Saturday, January 20, 2018

The Journey is Only Half Begun

I often wonder how Odysseus thought when he faced yet another struggle in reaching his final destination.  All the years and the obstacles he needed to overcome just so he could continue his journey.  It had to have been agonizing.

I realize he wasn't a real person, but often this is life isn't it? Consistently throwing us off course and asking us to find our way back to the path.  

So when I think of this initial idea that has evolved into the story it has, I feel so lost and hopeless. 'I will never finish!' was something that crossed my mind more than once.  And once we started having children in our life, I was perfectly content to leave it all be until the kids were at least in middle school.
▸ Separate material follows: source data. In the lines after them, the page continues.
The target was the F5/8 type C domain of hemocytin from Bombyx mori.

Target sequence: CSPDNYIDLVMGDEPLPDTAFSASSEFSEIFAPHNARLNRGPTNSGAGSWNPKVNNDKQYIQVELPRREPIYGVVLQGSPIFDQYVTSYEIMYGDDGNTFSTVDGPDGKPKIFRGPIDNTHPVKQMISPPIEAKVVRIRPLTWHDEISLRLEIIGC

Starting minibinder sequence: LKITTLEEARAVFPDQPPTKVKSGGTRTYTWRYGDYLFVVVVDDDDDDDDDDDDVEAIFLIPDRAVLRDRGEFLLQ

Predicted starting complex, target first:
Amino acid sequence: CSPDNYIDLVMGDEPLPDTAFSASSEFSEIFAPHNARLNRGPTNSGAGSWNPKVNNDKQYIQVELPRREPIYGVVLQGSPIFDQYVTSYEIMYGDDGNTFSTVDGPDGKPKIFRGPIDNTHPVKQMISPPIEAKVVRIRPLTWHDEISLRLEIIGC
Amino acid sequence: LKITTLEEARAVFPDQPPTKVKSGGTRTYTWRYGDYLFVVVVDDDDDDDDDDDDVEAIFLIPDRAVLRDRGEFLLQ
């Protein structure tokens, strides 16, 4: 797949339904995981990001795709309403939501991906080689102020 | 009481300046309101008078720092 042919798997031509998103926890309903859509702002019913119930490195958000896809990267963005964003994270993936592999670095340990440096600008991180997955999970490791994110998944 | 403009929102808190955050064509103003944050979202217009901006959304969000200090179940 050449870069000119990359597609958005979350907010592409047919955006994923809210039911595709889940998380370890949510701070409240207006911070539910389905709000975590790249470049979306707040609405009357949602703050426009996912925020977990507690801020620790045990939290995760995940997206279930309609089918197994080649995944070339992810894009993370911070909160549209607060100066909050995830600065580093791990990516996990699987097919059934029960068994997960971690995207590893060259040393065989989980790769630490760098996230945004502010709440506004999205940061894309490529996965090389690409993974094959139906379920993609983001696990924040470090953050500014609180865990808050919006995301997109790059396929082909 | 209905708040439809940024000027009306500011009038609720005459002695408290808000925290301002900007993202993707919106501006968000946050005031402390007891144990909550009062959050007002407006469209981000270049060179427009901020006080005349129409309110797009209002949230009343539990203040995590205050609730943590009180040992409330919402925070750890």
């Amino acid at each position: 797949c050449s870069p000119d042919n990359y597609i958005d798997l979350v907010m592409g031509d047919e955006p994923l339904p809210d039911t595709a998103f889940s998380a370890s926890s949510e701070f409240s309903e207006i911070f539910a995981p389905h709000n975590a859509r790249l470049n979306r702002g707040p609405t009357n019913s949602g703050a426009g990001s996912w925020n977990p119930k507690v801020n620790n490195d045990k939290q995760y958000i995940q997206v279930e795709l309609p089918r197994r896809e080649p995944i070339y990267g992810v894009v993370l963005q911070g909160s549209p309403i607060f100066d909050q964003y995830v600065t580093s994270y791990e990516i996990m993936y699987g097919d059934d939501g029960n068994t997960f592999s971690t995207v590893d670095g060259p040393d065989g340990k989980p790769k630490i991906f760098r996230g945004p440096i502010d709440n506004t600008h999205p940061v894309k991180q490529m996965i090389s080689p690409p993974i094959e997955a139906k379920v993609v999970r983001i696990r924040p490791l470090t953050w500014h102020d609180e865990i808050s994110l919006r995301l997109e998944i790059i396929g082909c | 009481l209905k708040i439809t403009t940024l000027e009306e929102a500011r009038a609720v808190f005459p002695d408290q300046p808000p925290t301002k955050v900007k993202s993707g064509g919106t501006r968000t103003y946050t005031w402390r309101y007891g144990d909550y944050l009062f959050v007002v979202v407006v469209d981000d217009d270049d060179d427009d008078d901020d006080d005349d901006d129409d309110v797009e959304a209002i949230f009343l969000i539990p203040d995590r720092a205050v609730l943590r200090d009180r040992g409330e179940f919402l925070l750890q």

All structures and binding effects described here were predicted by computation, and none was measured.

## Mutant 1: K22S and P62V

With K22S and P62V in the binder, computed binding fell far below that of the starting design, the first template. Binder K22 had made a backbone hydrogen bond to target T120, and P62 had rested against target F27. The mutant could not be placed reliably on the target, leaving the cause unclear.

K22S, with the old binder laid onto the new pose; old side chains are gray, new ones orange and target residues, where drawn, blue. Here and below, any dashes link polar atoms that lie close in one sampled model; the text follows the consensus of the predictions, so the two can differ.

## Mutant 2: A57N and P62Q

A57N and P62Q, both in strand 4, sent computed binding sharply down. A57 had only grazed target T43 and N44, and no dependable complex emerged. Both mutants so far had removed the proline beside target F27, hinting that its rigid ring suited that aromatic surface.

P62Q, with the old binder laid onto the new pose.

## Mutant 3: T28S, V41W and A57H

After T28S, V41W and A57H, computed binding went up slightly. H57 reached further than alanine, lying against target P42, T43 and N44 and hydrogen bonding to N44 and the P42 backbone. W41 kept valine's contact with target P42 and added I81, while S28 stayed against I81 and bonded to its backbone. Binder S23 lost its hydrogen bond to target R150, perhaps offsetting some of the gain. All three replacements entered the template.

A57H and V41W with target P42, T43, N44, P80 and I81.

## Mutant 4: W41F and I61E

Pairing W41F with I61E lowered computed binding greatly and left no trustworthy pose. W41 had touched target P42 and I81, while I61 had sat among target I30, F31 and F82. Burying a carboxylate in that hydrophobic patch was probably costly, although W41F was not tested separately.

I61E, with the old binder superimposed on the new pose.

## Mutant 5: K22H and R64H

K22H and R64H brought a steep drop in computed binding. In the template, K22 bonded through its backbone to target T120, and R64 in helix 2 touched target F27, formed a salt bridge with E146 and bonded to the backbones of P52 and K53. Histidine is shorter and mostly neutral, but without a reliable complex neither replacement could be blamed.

My Mom, napping at our favorite lake house.
Then we lost my mom.  My #1 fan. Yep, even over my husband.  Because she had been following my writing and stories all my life.  She thought I was so creative, telling stories when I was 5 about the life I had already lived and all the adventures I had experienced.
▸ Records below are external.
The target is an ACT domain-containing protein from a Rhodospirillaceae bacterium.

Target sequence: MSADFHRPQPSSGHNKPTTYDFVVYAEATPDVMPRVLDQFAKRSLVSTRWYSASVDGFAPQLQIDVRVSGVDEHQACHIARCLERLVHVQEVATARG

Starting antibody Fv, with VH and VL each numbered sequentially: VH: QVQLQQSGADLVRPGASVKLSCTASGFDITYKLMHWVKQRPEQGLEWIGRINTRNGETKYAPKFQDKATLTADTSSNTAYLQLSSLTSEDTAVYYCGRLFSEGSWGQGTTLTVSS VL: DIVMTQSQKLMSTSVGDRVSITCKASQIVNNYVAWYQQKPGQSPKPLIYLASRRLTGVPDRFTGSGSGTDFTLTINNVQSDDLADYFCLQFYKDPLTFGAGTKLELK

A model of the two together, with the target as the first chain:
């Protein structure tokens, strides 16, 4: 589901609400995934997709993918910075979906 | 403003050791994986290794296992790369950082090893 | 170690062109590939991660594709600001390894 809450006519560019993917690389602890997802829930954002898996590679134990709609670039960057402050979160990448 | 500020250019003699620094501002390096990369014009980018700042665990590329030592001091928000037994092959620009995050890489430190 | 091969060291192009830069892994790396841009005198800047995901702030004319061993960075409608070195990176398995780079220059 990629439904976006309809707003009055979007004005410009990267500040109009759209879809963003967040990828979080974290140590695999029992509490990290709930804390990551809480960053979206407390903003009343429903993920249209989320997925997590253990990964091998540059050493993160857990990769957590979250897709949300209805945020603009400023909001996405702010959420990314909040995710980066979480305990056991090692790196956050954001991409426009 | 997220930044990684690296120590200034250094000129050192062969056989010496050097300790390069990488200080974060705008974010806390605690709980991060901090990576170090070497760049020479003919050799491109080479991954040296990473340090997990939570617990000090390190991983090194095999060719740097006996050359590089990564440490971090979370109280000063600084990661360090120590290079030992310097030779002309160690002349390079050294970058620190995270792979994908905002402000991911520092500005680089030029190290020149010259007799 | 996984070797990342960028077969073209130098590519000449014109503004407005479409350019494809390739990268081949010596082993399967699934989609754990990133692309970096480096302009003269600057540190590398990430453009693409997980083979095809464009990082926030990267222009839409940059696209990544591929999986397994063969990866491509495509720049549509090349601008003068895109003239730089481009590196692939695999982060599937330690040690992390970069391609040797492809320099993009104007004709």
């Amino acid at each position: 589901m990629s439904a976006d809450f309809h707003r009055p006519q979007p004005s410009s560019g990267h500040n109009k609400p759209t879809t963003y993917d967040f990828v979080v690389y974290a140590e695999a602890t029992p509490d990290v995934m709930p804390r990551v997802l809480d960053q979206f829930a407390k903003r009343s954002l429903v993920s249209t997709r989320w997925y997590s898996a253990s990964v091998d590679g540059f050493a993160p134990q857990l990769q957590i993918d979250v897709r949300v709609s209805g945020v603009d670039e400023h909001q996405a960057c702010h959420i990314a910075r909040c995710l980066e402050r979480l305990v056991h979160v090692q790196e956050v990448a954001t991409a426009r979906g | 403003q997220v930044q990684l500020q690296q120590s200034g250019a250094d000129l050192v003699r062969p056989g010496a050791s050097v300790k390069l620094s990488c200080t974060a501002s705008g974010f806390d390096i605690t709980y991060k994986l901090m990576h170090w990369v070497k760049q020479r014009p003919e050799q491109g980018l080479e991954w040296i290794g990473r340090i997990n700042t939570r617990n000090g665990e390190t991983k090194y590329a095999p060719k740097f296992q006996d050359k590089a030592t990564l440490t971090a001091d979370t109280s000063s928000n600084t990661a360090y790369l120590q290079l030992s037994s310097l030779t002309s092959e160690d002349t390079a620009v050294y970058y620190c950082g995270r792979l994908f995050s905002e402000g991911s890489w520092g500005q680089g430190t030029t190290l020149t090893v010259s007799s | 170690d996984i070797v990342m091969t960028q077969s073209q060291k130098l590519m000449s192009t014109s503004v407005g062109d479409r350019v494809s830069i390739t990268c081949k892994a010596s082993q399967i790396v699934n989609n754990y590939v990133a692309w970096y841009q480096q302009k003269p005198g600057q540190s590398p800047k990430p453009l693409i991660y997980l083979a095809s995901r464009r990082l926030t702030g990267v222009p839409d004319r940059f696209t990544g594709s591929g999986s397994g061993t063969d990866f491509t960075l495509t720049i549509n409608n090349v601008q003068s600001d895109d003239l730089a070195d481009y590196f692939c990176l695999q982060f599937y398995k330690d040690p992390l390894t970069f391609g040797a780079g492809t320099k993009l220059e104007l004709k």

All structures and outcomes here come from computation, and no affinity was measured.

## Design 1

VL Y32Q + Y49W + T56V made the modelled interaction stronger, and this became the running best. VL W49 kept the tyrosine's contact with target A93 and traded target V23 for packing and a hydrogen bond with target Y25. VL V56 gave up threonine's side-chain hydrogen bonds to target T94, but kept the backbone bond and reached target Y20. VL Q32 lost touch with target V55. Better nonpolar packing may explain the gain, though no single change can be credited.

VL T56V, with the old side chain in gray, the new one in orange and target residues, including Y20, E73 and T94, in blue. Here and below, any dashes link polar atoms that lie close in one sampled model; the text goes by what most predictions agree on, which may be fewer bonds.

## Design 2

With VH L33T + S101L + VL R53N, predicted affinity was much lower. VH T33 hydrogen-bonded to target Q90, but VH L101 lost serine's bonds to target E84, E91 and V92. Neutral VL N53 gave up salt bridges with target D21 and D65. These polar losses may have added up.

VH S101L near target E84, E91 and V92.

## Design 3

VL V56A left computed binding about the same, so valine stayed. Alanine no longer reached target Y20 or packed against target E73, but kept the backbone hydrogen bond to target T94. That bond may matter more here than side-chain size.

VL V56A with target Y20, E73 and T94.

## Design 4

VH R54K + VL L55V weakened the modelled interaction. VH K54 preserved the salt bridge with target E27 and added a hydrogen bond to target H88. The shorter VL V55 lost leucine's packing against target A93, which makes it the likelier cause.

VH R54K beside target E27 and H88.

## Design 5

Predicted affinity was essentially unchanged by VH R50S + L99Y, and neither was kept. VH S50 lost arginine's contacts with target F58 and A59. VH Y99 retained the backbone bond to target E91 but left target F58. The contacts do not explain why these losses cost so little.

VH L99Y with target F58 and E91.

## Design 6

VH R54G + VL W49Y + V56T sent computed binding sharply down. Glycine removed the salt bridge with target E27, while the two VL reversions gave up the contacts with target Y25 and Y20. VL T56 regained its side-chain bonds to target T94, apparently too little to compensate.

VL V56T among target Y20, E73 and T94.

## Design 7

"How could you possibly have been to college and been married and had children if you are only 5 years old?" she asked me one day.

"Because I'm ageing backwards," I replied.  "I'm only getting younger, you just don't know it. And I'm hiding in this family because there are lots of kids and I blend in better.  No one would suspect."

True story.  

 Losing her changed me.  I suddenly realized that waiting was stupid.  I wanted to write, and now I wanted to write for her.  But I just wasn't ready yet.

Then I was ready.  And I pounded out my first full draft in 2016.  And then I plummeted into the dark abyss of my mind and had to crawl back out.  That took a while.  

So I think of Odysseus and the fact that it took him twenty years to get home.  I think of J.K. Rowling and how it took her six years to write her first novel.  Less time than it took me, but hey, I'm somewhere in the middle.  And I feel a little less helpless.

And who cares how long it takes to write the first?  As long as I get it in the end.  It's not about how fast you get there, it's not even how you get there, it's about getting there in the end.  Isn't that what it's always been about?